In this Sept. 29, 2016, photo, Republican presidential candidate Donald Trump speaks at a campaign rally in Bedford, N.H. Trump says Hillary Clinton is making “nasty” ads about him. Most of Clinton’s commercials about Trump, though, merely include clips of him speaking. Her campaign seems to have concluded that Trump is his own worst enemy. (AP Photo/John Locher)
In this Sept. 29, 2016, photo, Republican presidential candidate Donald Trump speaks at a campaign rally in Bedford, N.H. Trump says Hillary Clinton is making “nasty” ads about him. Most of Clinton’s commercials about Trump, though, merely include clips of him speaking.
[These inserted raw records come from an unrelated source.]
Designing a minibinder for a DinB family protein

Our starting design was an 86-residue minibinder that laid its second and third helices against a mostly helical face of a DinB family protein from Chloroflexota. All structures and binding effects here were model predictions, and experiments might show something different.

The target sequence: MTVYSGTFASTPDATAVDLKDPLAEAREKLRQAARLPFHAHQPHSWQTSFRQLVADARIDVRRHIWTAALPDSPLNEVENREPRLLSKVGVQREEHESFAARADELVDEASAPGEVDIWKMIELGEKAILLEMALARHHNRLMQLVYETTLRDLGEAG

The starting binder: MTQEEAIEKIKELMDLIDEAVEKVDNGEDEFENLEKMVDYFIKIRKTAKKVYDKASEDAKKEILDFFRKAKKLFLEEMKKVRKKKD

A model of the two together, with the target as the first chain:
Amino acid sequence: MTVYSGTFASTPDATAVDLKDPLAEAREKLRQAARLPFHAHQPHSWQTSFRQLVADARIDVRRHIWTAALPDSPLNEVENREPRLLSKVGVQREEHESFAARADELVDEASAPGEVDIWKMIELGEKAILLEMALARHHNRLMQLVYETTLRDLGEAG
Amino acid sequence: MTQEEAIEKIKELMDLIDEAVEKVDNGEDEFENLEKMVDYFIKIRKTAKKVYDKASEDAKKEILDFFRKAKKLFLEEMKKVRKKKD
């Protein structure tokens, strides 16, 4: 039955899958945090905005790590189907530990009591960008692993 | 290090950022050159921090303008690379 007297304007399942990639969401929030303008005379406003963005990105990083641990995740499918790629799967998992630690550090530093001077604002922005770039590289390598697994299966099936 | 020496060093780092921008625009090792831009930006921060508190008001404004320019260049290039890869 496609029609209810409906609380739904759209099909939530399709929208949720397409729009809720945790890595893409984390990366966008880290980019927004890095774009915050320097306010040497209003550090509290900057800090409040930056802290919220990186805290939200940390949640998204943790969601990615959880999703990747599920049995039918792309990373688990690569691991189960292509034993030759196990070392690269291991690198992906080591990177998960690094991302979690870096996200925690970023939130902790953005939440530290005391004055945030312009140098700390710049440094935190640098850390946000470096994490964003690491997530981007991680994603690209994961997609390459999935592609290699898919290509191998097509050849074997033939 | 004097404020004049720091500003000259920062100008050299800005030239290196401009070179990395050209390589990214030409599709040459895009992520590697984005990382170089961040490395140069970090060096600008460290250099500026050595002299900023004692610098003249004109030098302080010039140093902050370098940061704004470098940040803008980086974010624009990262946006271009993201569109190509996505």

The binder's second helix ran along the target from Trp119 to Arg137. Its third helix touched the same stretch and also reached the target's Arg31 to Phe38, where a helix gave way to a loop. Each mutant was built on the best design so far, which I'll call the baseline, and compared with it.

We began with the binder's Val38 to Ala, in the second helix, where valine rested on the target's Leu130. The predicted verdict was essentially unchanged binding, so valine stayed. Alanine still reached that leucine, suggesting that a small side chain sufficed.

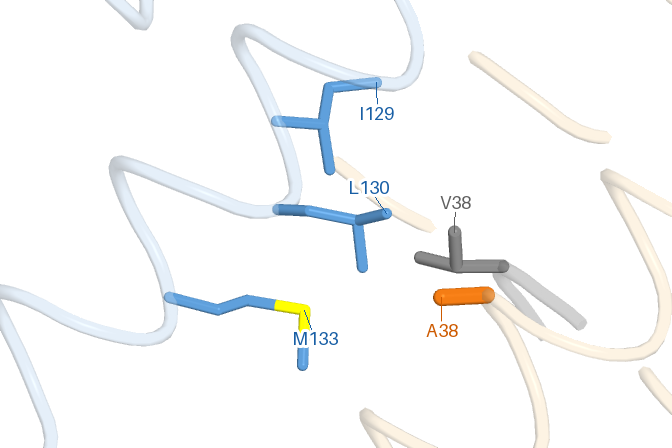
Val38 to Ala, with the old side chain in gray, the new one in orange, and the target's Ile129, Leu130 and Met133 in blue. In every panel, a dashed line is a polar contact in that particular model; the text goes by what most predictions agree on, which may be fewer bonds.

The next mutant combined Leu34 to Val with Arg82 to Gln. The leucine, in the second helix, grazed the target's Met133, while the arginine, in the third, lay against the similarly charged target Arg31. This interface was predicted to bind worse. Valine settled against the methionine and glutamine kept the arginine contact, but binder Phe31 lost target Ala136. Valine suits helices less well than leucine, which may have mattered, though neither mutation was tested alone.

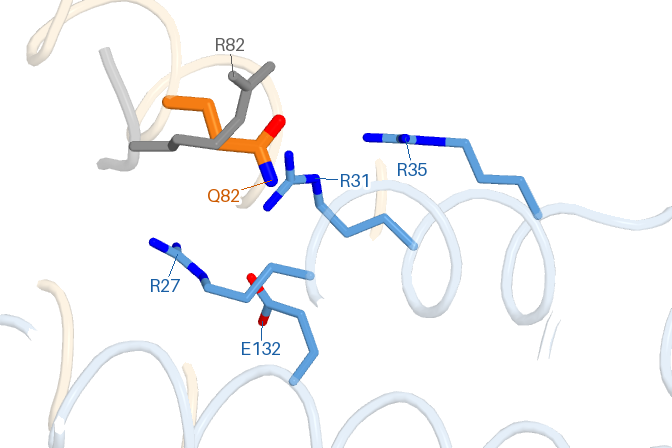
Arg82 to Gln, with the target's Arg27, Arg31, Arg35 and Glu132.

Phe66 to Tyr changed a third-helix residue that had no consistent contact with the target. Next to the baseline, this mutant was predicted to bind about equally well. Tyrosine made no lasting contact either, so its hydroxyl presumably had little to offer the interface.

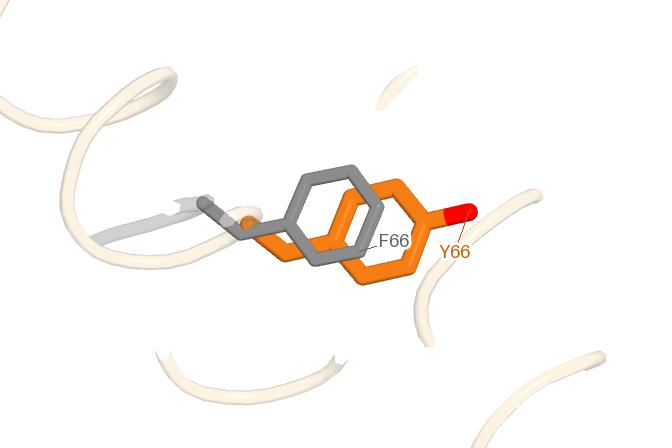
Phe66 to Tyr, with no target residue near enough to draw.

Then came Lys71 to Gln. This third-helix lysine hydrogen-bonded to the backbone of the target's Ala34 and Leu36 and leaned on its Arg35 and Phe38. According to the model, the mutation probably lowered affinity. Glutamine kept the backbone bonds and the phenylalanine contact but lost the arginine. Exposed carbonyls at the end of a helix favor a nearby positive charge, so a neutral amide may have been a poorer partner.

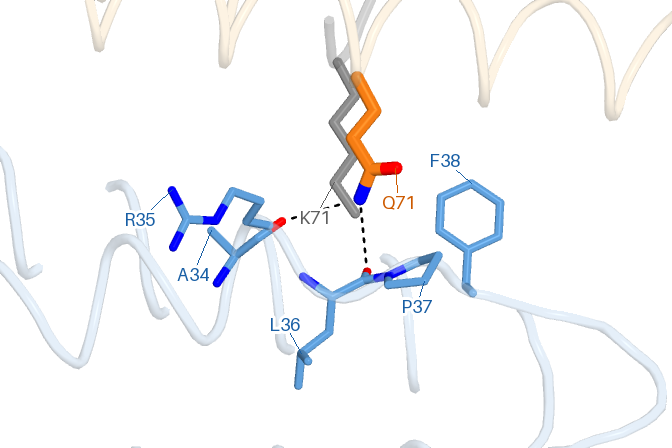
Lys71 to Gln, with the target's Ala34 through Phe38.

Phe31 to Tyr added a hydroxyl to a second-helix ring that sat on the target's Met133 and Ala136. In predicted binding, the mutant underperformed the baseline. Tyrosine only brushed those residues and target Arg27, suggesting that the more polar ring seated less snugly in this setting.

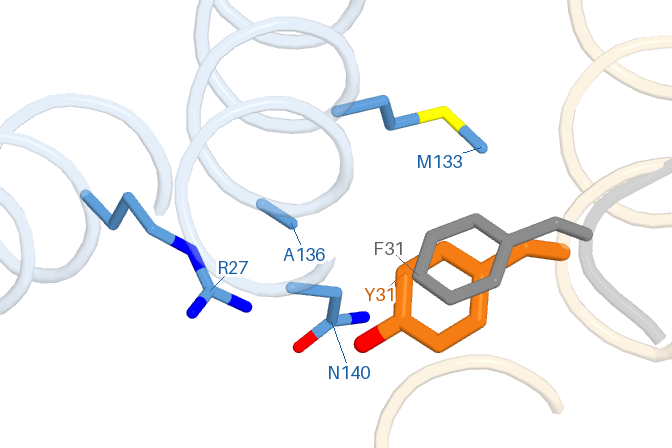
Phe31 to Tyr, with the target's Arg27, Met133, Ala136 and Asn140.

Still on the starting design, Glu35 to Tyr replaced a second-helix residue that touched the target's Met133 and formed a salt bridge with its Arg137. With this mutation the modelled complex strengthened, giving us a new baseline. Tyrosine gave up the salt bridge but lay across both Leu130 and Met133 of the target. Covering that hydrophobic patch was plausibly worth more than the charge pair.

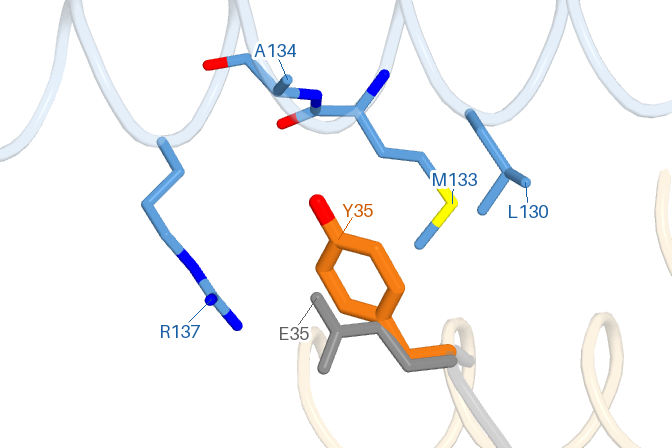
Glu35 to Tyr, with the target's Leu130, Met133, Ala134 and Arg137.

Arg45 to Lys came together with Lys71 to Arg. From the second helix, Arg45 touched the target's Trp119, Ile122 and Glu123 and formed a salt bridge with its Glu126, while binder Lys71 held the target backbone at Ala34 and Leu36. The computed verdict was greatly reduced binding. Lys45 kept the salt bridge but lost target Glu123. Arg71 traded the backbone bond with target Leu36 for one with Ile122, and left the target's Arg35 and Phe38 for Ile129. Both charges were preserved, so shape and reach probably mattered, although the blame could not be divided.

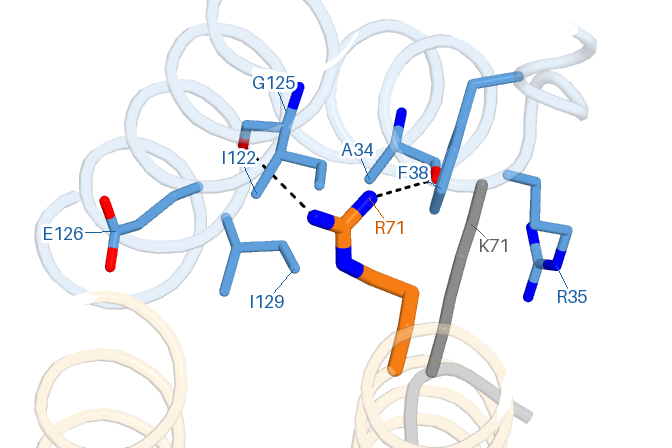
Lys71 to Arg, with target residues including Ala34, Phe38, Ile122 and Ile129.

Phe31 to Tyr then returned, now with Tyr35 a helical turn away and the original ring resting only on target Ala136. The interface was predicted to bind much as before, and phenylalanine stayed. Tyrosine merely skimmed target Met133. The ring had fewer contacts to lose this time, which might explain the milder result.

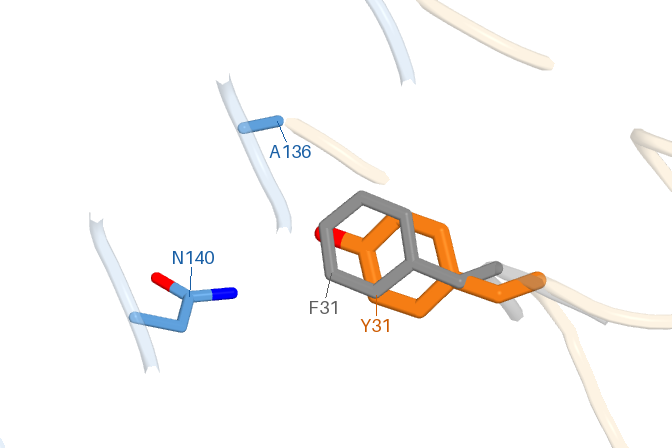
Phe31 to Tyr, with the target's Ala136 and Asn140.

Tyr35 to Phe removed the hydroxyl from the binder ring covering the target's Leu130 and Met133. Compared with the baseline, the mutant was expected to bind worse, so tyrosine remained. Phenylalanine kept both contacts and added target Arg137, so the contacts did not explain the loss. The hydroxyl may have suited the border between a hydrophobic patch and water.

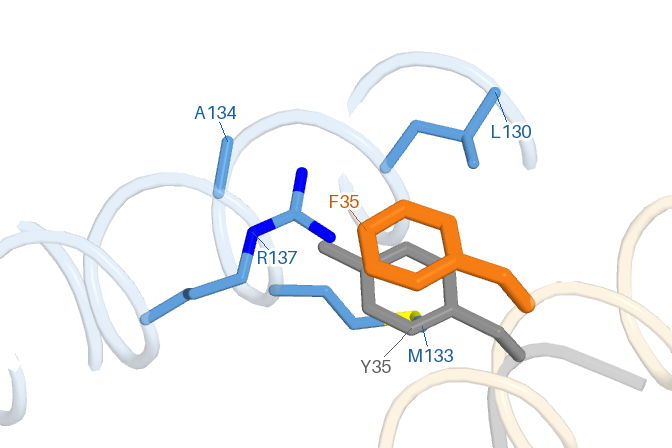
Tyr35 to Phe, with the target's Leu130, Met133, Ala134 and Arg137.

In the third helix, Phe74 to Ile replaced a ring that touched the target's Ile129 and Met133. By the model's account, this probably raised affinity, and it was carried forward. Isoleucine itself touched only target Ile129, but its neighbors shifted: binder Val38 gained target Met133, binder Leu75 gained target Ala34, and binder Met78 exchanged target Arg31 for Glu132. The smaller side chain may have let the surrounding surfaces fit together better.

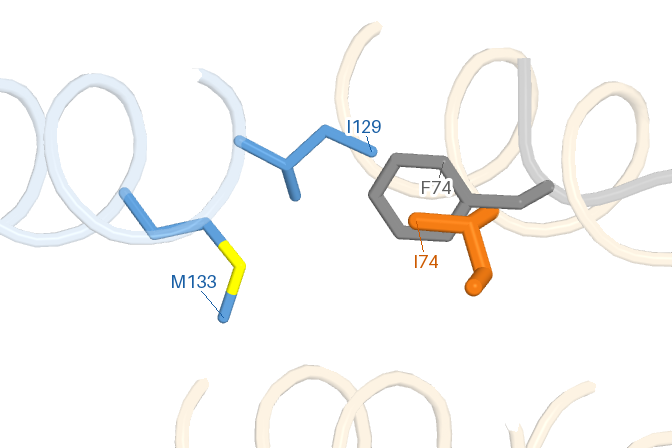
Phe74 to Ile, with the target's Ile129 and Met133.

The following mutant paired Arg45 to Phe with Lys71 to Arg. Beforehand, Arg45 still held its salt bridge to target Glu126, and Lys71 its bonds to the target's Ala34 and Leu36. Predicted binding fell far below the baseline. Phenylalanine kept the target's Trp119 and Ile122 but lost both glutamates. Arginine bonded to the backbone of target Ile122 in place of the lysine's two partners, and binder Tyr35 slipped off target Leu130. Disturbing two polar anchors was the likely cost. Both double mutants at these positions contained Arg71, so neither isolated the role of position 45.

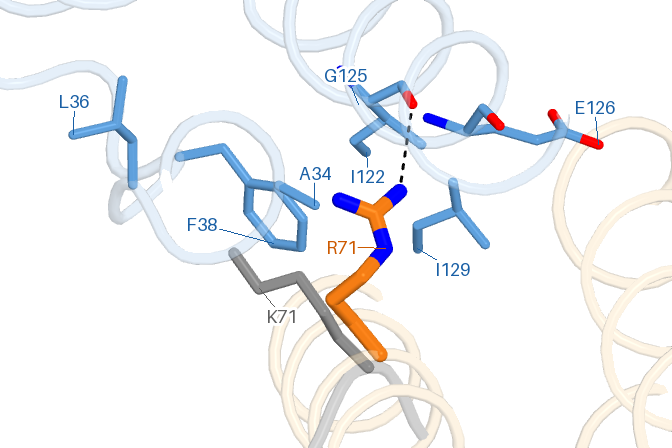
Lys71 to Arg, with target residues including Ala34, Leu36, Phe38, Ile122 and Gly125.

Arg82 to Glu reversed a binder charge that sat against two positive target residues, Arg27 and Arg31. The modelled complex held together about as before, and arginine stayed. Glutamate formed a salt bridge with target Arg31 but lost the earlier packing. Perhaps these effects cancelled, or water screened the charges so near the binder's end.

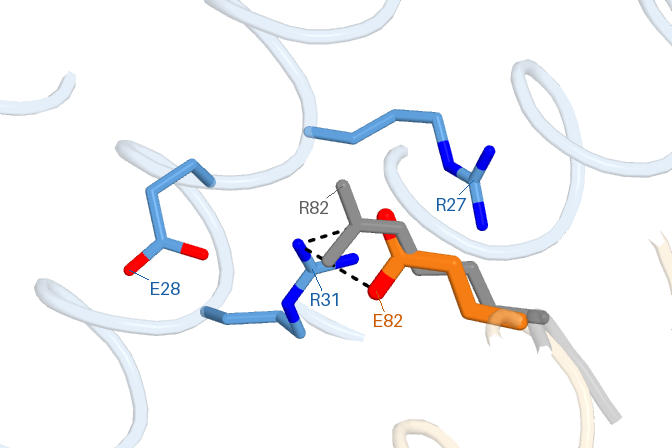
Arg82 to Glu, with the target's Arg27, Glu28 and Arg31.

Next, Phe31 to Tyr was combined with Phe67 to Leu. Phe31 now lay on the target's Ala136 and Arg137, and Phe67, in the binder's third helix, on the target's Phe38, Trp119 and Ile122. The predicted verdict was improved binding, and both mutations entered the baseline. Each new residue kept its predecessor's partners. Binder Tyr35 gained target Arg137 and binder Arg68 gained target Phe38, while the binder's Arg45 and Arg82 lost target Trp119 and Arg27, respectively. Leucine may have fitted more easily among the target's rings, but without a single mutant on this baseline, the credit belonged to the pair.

Her campaign seems to have concluded that Trump is his own worst enemy. (AP Photo/John Locher)

(CNN) – Donald Trump has one more chance to save his flailing White House campaign.

Trump will square off Sunday night against Hillary Clinton in the second presidential debate, an opportunity to look the nation in the eye and express genuine contrition for lewd and sexually aggressive comments about women he made a decade ago. New revelations emerged Saturday after CNN’s Kfile reviewed hours of newly uncovered audio of demeaning conversations Trump held over a 17-year period with radio shock-jock Howard Stern.
The developments have tipped the Republican Party into chaos. Dozens of elected Republicans in Washington and state capitals around the country have condemned Trump — and many have called from him to step aside. His own running mate, Mike Pence, said Saturday he can’t defend Trump’s comments.
Meanwhile, Clinton has largely stayed quiet, letting the turmoil in the GOP unfold and preparing to address the controversy publicly for the first time before an audience of millions.
Trump heads into the debate, which begins at 9 pm ET and will be co-moderated by CNN’s Anderson Cooper, under intense pressure to deliver a powerful performance that demonstrates regret and remorse for his conduct. Only a top-notch showing will help Trump stem the GOP exodus away from his campaign that kicked into full gear Saturday.
On Sunday, he struck back, hinting to Republicans distancing themselves from him that they would regret it.
“So many self-righteous hypocrites. Watch their poll numbers – and elections – go down!” he tweeted.

And his top Sunday show surrogate, Rudy Giuliani, tried to deflect concerns while showing contrition.
“The fact is that men at times talk like that. Not all men, but men do. He was wrong for doing it. I am not justifying it. I believe it’s wrong. I know he believes it’s wrong. I believe this is not the man we’re talking about today,” Giuliani told CNN’s Jake Tapper on “State of the Union.”